## TASK TO COMPLETE
After finding the line with "All structures and" in the entries below, retype exactly each line from there through the line with "The pair E41Q/L76F", including that final line.
[[ PROVIDED MATERIAL, beginning ]]
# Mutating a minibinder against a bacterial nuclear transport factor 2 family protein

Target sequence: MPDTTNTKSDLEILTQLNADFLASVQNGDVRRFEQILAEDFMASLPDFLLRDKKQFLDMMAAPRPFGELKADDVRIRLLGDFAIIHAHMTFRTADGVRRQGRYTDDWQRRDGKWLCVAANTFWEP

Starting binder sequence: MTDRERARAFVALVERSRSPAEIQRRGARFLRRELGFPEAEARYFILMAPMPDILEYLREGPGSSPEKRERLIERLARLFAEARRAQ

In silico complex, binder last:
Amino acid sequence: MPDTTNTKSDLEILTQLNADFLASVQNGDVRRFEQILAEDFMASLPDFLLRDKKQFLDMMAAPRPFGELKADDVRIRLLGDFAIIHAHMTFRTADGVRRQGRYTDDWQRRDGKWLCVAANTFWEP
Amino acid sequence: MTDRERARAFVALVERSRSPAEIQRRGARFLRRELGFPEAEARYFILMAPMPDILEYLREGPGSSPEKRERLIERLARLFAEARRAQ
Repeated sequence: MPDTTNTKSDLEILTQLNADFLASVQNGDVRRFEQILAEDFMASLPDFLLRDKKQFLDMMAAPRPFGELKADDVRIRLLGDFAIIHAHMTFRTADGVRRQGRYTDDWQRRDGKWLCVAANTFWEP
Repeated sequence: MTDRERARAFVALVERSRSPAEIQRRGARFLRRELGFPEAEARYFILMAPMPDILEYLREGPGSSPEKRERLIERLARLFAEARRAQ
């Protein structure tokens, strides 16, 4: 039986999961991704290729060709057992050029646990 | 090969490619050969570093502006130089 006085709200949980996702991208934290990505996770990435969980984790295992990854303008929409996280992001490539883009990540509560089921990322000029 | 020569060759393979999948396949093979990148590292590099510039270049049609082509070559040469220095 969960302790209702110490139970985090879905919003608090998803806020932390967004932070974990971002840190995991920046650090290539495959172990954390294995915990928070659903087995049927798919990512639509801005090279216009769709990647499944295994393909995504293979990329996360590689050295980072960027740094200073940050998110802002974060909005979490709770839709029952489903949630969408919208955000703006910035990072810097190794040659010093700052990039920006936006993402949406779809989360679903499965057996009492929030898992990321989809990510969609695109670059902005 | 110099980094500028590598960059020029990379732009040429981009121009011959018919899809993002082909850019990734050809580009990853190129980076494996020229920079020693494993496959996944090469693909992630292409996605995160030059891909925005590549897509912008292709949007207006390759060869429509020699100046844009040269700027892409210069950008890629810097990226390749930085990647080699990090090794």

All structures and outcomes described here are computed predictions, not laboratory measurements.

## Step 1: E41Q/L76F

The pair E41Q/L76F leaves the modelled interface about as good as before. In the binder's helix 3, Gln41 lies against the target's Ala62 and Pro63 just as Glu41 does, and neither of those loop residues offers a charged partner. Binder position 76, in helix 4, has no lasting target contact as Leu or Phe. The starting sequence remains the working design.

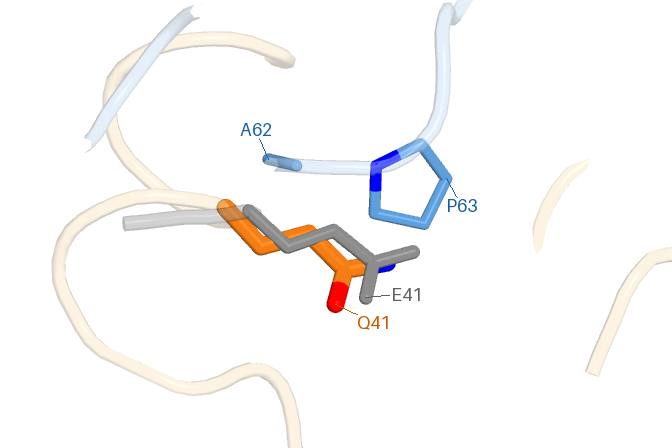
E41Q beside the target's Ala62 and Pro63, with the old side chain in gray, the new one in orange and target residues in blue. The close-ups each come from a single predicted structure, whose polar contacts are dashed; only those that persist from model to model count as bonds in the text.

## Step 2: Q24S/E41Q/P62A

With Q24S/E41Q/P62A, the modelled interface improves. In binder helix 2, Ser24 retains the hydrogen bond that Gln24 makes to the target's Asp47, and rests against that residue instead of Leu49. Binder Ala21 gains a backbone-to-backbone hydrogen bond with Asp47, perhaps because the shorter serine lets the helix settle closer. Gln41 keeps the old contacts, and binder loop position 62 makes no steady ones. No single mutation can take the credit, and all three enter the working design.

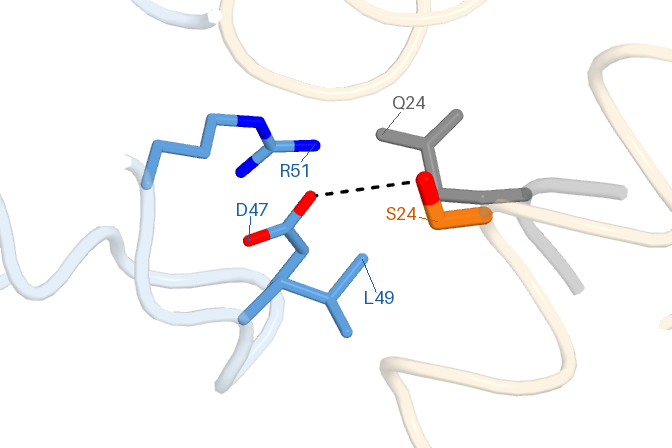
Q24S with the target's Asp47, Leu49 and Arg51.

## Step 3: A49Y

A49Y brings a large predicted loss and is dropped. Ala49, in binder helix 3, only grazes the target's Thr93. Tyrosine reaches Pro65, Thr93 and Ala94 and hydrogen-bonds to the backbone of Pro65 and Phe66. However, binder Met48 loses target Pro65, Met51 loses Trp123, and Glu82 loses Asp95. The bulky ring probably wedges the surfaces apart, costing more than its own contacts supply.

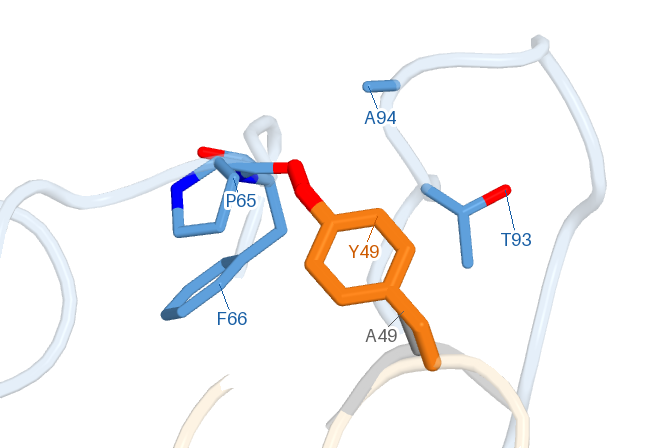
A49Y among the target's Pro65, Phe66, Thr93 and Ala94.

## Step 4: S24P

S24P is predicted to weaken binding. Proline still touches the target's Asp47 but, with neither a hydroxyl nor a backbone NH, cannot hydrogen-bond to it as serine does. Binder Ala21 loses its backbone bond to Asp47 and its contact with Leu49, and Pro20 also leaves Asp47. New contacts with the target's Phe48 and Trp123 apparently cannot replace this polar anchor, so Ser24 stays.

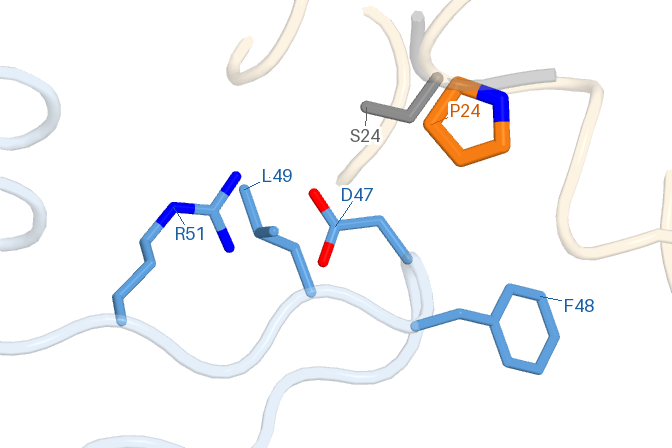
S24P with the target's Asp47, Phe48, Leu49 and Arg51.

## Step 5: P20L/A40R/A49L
[[ PROVIDED MATERIAL, end ]]
## YOUR SOLUTION
All structures and outcomes described here are computed predictions, not laboratory measurements.

## Step 1: E41Q/L76F

The pair E41Q/L76F leaves the modelled interface about as good as before. In the binder's helix 3, Gln41 lies against the target's Ala62 and Pro63 just as Glu41 does, and neither of those loop residues offers a charged partner. Binder position 76, in helix 4, has no lasting target contact as Leu or Phe. The starting sequence remains the working design.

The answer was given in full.